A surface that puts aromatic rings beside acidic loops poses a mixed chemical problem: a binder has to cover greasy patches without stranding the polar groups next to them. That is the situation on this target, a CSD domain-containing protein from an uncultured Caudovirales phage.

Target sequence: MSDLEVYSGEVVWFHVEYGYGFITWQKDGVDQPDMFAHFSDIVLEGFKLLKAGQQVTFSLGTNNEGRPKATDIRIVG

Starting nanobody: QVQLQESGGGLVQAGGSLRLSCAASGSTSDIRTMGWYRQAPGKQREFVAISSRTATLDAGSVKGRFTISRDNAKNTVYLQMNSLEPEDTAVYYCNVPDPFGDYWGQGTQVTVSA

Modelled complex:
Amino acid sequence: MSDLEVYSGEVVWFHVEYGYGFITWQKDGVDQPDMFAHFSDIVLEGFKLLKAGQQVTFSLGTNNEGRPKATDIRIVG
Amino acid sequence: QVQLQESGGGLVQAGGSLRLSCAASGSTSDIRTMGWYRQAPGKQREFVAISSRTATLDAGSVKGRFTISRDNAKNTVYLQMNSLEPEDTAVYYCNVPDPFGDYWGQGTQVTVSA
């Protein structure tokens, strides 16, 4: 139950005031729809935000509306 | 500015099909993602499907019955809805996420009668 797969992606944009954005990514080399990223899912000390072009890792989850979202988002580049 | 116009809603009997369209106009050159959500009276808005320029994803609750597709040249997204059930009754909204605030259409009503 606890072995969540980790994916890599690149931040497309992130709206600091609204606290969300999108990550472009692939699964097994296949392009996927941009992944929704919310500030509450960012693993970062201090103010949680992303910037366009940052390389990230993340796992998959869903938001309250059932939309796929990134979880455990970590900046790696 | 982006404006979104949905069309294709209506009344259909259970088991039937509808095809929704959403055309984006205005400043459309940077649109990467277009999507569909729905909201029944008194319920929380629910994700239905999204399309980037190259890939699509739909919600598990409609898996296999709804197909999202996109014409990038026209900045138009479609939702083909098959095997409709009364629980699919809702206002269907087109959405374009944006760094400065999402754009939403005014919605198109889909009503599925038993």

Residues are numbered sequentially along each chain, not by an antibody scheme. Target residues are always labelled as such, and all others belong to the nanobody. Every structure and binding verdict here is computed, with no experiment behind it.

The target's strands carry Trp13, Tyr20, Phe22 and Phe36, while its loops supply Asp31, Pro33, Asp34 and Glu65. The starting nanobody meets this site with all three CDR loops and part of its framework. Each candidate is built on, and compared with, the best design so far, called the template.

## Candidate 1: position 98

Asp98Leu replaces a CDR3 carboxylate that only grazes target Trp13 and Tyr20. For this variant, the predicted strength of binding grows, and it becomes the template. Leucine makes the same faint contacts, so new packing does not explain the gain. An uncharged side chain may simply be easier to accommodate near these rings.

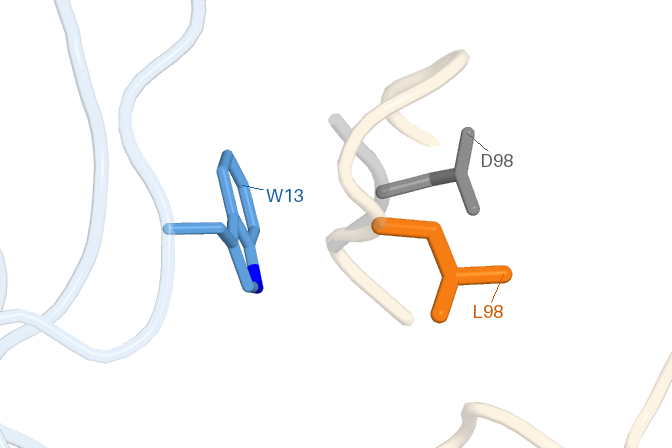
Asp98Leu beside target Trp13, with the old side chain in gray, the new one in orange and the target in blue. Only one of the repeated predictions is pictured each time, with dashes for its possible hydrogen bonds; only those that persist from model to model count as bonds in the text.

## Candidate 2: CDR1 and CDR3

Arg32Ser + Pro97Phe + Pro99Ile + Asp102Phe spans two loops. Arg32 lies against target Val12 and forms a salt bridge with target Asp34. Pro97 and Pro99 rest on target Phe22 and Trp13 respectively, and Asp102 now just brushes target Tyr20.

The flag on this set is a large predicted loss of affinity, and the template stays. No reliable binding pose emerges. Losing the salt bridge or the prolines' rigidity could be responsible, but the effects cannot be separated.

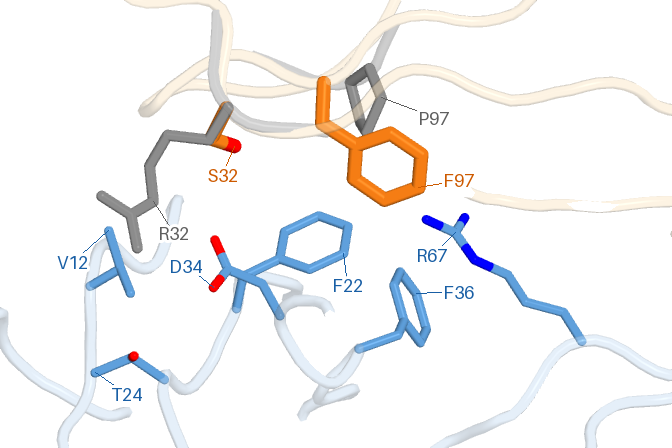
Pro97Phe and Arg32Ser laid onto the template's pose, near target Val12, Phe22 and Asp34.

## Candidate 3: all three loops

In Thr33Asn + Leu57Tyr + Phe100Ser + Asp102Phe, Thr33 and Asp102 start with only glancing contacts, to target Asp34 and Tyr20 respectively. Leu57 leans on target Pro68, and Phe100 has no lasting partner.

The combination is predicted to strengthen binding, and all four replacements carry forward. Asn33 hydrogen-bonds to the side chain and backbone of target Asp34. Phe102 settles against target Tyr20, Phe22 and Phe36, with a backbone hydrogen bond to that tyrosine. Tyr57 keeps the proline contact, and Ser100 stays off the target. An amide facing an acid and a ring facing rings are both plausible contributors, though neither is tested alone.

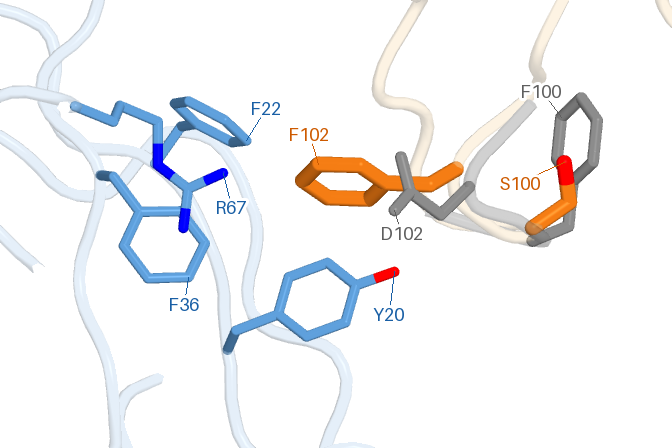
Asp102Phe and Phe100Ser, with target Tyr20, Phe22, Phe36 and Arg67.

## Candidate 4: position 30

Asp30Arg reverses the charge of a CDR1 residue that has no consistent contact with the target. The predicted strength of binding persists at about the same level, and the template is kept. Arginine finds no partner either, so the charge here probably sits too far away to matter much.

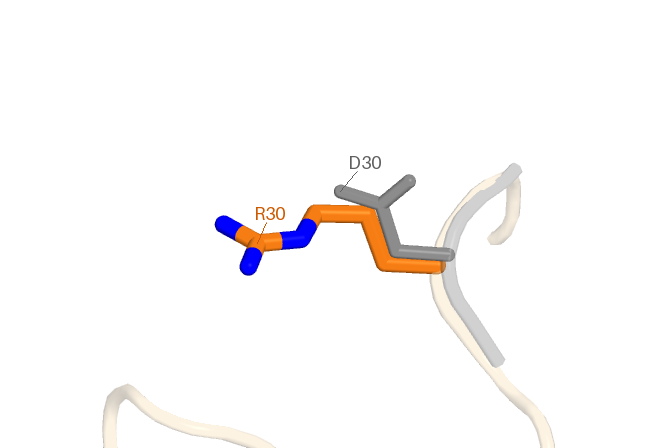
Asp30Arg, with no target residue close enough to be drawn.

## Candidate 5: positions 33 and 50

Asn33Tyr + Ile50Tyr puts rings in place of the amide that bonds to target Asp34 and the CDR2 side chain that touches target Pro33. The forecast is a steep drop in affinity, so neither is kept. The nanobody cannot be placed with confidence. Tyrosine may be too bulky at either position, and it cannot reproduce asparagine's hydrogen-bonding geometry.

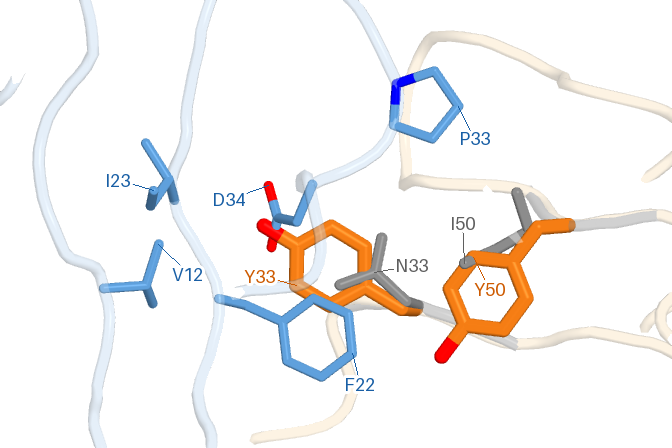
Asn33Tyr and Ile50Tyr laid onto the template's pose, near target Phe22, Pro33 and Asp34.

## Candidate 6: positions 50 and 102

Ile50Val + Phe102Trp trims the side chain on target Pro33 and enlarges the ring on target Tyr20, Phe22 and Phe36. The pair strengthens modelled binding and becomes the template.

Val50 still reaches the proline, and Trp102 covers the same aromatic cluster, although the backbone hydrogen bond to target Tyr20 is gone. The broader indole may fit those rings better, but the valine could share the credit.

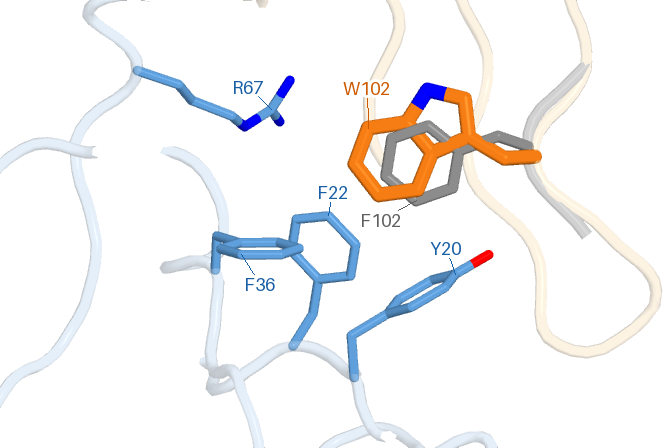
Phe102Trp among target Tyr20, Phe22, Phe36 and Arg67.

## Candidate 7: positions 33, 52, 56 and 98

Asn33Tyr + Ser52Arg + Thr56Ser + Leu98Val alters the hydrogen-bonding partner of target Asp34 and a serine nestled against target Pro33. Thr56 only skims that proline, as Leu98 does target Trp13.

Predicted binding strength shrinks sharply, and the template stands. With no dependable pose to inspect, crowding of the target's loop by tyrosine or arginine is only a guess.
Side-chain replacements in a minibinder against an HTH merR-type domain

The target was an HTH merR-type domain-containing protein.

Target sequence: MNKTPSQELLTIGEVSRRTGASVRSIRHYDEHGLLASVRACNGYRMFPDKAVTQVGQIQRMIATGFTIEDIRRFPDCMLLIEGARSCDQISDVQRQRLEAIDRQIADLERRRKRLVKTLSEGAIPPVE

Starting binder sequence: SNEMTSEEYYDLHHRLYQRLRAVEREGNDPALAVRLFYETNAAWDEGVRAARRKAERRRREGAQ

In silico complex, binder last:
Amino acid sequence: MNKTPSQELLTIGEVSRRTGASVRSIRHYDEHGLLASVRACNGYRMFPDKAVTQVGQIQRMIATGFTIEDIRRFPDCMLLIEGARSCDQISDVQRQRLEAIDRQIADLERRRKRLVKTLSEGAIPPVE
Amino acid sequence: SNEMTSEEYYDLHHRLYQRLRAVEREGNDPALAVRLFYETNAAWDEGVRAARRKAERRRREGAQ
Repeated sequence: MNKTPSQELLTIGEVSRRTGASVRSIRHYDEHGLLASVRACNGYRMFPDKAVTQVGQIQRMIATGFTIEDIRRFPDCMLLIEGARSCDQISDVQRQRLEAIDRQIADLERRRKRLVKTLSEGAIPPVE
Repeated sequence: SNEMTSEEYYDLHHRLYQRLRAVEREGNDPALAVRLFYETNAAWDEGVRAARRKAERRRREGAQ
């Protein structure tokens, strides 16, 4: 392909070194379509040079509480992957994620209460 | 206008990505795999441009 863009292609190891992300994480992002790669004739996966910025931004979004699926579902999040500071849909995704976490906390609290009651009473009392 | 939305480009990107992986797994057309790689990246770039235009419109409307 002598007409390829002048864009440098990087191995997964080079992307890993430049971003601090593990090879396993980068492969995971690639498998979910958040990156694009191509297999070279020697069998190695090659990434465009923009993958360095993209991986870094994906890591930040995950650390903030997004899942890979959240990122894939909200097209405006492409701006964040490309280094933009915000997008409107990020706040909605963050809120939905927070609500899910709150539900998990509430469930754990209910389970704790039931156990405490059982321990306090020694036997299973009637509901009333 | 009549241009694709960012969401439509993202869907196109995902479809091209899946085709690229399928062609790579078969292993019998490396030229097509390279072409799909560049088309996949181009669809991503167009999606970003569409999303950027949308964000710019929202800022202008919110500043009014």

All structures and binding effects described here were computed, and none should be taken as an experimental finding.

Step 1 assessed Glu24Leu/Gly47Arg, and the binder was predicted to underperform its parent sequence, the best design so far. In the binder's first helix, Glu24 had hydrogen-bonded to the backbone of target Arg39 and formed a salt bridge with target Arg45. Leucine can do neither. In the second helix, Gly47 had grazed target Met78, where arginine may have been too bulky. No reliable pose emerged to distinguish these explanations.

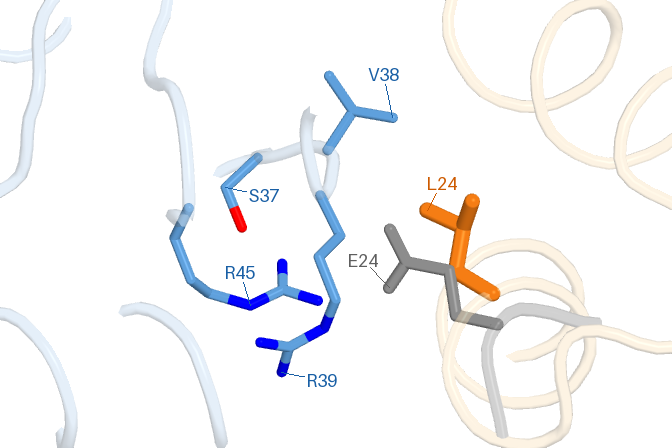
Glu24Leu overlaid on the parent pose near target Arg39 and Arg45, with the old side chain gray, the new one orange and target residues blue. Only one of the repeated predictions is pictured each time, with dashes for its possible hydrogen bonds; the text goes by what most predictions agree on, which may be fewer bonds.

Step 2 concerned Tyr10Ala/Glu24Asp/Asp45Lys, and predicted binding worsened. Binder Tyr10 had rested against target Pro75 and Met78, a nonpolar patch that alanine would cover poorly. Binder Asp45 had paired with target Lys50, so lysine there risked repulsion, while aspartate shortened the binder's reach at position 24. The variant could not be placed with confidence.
————
Return only the part of the records above that opens with the line containing "Phe102Trp among target" and closes with the line containing "Asn33Tyr + Ser52Arg", ends included.

Phe102Trp among target Tyr20, Phe22, Phe36 and Arg67.

## Candidate 7: positions 33, 52, 56 and 98

Asn33Tyr + Ser52Arg + Thr56Ser + Leu98Val alters the hydrogen-bonding partner of target Asp34 and a serine nestled against target Pro33. Thr56 only skims that proline, as Leu98 does target Trp13.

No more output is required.